As the bottom line continued to slide, others suggested a simpler explanation: the food.

This became almost a mantra--that Planet Hollywood couldn't cook a decent hamburger.

Such talk enraged Earl, an Englishman. He saw it as mob thinking based on a fiction. He never pretended that people would flock to his places because of the burgers or the chicken strips coated with Cap'n Crunch--they'd come for the show, the alien spaceships hanging from the ceiling and the knickknacks from "Titanic." But he was sure the food was fine, cooked by the same chefs who, if they weren't working for him, would be over at TGI Friday's.

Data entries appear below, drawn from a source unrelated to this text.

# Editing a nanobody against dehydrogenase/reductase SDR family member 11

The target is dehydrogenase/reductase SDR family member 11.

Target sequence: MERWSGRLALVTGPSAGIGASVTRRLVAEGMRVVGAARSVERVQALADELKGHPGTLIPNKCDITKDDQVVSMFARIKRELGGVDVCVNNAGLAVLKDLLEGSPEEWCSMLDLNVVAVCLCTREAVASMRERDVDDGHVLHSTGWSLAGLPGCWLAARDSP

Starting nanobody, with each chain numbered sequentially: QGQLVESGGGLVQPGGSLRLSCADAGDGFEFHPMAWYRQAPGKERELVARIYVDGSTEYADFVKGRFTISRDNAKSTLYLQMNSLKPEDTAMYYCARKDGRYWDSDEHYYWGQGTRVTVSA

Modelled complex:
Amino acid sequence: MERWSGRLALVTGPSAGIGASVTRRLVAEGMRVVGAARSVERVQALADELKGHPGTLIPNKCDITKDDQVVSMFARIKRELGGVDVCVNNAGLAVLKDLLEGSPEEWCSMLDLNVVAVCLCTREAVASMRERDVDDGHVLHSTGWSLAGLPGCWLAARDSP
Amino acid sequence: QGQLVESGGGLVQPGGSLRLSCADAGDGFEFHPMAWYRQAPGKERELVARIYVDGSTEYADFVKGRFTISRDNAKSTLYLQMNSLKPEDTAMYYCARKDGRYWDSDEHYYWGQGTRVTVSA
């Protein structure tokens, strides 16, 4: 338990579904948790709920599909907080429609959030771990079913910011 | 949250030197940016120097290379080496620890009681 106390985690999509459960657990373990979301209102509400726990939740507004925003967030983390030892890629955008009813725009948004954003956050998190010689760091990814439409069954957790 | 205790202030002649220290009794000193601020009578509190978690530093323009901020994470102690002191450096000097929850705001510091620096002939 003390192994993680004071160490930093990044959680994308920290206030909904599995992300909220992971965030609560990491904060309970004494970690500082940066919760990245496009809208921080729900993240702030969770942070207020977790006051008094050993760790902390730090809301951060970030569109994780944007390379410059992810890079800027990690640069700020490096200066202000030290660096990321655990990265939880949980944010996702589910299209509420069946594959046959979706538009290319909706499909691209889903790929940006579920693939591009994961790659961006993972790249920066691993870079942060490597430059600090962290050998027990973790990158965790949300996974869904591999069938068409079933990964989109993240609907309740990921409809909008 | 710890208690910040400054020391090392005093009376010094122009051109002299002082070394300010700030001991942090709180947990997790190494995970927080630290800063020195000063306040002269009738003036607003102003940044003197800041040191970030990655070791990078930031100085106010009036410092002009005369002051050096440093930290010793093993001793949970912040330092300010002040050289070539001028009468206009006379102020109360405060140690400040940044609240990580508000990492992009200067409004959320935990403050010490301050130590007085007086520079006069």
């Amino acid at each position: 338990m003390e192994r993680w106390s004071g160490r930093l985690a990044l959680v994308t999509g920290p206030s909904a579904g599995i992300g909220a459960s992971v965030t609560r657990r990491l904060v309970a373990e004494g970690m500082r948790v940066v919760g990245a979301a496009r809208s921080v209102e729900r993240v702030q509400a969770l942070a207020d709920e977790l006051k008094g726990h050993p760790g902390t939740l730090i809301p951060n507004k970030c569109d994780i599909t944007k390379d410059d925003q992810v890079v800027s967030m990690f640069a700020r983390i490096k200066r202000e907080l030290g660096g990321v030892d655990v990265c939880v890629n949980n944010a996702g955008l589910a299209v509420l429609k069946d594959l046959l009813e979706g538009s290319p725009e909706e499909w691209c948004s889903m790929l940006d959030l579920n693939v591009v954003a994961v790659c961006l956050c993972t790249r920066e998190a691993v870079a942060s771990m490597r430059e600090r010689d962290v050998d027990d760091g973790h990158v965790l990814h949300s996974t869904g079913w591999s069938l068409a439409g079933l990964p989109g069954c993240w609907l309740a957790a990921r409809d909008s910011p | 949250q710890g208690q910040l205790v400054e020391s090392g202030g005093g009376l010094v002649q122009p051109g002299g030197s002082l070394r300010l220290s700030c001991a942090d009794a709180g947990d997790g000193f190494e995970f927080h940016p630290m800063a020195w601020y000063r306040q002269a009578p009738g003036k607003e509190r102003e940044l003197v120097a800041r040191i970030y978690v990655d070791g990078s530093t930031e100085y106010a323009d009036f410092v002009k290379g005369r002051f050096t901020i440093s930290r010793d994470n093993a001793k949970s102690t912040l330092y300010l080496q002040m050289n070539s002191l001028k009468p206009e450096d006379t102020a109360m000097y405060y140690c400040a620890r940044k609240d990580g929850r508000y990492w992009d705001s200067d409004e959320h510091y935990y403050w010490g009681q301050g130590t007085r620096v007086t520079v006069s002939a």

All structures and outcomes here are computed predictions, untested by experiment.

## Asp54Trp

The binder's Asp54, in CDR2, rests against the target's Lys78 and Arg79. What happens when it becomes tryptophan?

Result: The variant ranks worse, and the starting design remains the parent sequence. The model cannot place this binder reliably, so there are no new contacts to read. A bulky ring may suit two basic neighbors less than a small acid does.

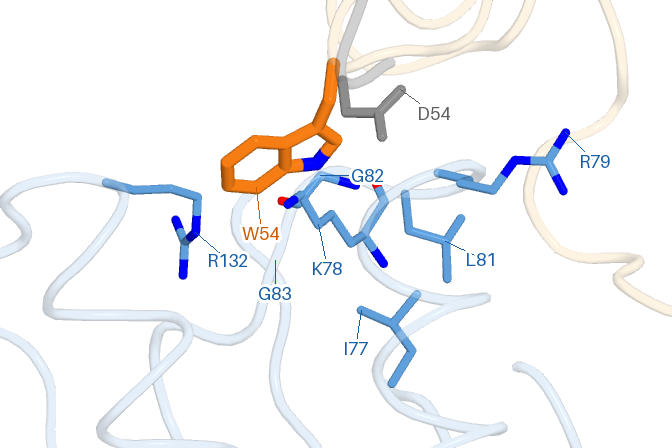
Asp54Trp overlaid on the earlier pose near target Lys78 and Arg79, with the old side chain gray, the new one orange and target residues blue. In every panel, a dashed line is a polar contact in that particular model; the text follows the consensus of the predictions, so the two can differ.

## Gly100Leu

The problem, as he saw it, was image. Planet Hollywood had lost its "cool."

This showed up in the number whose dip worried him most--in sales of that logo gear. In good times, the T-shirts and jackets accounted for 25% of the take.

"The need to buy my clothing has disappeared," Earl said. "They just say, 'We don't need to buy it.' "

He knew the solution, though. Wasn't it obvious? He came up with it even before the company's plunge reached that dreaded B-word, bankruptcy.

Earl's answer was: new celebrities.

Arnold, Sly and Bruce needed help. He needed new stars. Younger stars. And not B-listers.

So even while his company was fighting for its life, he would go after the day's hot names. He would use them to signal to the world that his restaurants were again "sufficiently cool to associate with."

Getting these recruits was no simple matter, however, when their agents were whispering that your stock was heading toward zero, and your company was fast becoming a punch line for Jay Leno.